Barton Fink

After watching The Sixth Sense and Memento, films which I believe try to be realistically convincing through their styles, I have come to terms with Barton Fink. Unlike the narratives of Memento and The Sixth Sense, which force the reader to rewatch or construct a convoulted fabula, Barton Fink is a style that requires the veiwer to watch without cynicism. After reading some of Leslie’s post the other day about Barton Fink, she states that people should understand what visual style they are watching within the first twenty minutes, and I agree with this comment. If one sits down to watch Barton Fink without some suspension of belief that certain scenes (John Goodman’s fire hall scene) are not physically possible, then some of the visual and emotional effects of the film are lost. One cannot watch Barton Fink with the same mindset as Memento or Sixth Sense, which require intense cooperation from the veiwer. Rather, the Cohn brothers want the veiwer to enjoy the narrative of Barton Fink, eventhough, there are exagerations and important information which is never exposed (is there a head in the box?).
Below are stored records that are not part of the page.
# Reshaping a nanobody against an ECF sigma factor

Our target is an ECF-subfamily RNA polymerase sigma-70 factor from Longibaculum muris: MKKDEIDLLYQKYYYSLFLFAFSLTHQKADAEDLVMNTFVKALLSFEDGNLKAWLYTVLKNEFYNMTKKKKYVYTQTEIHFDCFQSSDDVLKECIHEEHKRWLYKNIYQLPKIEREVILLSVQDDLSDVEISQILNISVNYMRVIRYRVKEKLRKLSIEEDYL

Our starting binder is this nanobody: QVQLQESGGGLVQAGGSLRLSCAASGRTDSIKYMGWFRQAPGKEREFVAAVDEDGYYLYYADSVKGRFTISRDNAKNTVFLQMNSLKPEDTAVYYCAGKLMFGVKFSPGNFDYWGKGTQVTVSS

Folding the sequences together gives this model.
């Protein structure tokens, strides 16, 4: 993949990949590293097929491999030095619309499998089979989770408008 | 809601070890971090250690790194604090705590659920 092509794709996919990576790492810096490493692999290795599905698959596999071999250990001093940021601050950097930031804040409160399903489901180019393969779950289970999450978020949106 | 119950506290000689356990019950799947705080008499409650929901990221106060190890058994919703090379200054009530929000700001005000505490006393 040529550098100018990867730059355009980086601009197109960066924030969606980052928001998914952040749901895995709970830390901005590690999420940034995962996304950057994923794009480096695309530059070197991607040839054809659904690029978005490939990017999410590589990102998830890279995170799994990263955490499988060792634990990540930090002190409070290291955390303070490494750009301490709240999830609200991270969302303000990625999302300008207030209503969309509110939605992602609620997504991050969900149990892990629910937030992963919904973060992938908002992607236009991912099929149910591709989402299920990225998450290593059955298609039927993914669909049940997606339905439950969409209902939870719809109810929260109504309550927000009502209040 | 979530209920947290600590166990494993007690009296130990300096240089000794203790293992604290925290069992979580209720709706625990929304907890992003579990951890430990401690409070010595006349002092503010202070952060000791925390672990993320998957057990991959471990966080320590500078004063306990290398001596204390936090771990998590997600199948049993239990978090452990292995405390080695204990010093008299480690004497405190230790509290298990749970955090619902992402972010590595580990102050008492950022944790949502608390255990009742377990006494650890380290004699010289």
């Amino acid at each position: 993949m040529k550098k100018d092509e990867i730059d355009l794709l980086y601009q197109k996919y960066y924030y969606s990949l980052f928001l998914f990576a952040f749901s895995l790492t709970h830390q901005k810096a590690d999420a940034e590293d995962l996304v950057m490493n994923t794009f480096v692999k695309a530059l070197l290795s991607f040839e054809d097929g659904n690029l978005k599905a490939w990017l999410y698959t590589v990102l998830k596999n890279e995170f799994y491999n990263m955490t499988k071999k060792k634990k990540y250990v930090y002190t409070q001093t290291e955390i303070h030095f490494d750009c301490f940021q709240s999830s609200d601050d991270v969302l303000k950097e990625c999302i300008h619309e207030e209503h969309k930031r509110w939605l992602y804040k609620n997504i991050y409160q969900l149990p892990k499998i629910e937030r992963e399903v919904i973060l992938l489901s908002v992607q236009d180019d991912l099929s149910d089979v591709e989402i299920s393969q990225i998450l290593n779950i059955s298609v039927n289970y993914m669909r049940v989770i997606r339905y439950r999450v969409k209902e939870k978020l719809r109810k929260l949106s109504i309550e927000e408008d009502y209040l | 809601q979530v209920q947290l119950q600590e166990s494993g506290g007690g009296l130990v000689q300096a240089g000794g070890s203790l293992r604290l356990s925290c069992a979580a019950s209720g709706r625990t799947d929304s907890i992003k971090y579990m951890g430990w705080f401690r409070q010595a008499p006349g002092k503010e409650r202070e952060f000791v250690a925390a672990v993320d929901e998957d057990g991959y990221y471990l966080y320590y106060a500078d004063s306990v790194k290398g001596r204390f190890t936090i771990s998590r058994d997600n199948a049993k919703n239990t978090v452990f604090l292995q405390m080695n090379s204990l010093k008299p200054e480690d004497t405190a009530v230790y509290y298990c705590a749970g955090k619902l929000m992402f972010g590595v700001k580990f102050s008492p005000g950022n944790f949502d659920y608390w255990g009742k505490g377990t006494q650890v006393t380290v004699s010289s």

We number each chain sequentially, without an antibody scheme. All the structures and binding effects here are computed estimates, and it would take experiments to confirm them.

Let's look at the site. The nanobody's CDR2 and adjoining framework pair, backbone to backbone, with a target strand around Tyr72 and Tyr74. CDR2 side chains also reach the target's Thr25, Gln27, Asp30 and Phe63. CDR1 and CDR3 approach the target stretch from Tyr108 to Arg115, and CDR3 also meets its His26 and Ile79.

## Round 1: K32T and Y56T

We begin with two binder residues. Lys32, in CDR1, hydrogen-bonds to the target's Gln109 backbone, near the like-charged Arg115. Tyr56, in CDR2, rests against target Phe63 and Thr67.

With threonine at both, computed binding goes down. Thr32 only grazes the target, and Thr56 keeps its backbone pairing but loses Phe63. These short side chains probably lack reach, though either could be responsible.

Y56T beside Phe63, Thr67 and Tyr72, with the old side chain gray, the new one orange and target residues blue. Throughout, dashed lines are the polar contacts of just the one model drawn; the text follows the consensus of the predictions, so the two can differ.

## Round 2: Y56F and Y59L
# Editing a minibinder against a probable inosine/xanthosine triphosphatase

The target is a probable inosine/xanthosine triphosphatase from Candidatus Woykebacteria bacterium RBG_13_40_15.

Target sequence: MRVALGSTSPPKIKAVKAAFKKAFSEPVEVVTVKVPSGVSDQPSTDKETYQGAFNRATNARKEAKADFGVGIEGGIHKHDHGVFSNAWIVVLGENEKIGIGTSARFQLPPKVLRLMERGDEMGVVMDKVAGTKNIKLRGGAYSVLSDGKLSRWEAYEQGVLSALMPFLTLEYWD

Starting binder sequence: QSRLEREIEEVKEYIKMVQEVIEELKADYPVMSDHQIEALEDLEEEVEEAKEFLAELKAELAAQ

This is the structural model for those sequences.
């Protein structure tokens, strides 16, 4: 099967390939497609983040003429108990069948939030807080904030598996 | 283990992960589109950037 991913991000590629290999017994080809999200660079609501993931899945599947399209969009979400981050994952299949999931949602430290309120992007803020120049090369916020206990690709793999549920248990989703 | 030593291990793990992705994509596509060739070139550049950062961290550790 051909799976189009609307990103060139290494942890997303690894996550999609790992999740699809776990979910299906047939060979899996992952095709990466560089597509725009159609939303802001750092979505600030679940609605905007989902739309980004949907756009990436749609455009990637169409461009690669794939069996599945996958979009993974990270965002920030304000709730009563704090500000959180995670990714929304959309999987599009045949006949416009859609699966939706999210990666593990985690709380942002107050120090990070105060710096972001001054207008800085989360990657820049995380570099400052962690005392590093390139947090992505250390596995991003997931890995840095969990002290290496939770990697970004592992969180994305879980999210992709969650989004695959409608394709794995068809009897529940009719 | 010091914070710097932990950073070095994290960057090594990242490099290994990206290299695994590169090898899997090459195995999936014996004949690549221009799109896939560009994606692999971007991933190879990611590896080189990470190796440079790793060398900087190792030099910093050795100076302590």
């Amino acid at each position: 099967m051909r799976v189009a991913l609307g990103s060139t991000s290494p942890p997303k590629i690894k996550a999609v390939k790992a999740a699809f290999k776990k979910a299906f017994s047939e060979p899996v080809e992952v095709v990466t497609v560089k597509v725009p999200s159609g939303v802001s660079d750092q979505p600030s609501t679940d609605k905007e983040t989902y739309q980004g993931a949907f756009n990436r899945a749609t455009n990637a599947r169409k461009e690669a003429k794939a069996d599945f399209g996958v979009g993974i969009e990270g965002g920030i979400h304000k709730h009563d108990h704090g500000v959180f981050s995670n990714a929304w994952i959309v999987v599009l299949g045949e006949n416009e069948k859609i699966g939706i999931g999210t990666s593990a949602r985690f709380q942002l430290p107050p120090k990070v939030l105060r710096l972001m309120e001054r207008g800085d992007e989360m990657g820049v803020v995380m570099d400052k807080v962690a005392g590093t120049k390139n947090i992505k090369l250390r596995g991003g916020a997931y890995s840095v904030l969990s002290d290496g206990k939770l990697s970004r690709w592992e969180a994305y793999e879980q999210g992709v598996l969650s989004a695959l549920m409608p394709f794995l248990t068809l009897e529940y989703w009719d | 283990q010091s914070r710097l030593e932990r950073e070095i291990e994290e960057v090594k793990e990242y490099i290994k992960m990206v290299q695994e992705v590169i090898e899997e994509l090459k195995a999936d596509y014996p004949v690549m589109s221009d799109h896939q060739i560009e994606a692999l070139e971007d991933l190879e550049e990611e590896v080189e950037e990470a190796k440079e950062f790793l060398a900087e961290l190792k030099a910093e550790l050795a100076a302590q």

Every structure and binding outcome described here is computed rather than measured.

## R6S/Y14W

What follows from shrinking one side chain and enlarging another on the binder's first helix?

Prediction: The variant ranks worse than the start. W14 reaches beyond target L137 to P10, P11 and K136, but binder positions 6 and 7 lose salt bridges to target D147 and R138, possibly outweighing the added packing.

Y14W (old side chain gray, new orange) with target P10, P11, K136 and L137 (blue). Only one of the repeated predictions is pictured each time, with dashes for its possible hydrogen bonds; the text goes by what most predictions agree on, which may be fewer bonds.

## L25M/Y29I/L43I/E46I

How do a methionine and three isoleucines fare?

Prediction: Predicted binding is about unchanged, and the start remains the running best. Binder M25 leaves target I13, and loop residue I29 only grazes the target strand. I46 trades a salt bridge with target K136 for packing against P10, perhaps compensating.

I came to this conclusion after watching the film Forrest Gump the other day at my friend’s house. As soon as the movie started, all I could think about were the inexpicable accomplishments that Tom Hanks overcame and how they related to Barton Fink. One of the most obvious exaggerated scenes in Barton Fink has to be the hallway scene where John Goodman guns down to policemen. Not only does Goodman arrive in a fiery elevator, but as he runs down the hallway, the blaze moves simultaneously with his strides. This scene would be fighting terms for the meticulous veiwer because it does not seem real, it is too much of a coincidence. However, if that did not seem rediculous, then Goodman retires to his room after conversing with Fink, and the hotel is still on fire. Did he stay the night? How did Fink get out if the elevator was on fire? This type of scene mimics how Tom Hanks is able to become the first, mentally disabled, Division 1 football All American. I mean, come on, the scene where Gump takes a Rainman type left toward the sideline while returning a kickoff, before taking a Rainman type right to score a touchdown, does not resemble any of the football games I have ever seen. However, it adds to the tone and style of the movie. Similar to Barton Fink, the idea behind the narration is that narrators are going to tell a story that is entertaining, and may seem far fetched for the realist.  My new mindset is more open to Barton Fink because I have realized how the exaggerations add to the flavor or style of the film. I can feel John Goodman’s rage, and I can feel Fink’s anxiety when he wakes up next to the dead body of the woman he seduced the night before; how did this happen? However, who cares, it happened. Coming back to Leslie’s point, it is the mindset that allows one to perceive and enjoy the true nature of a film.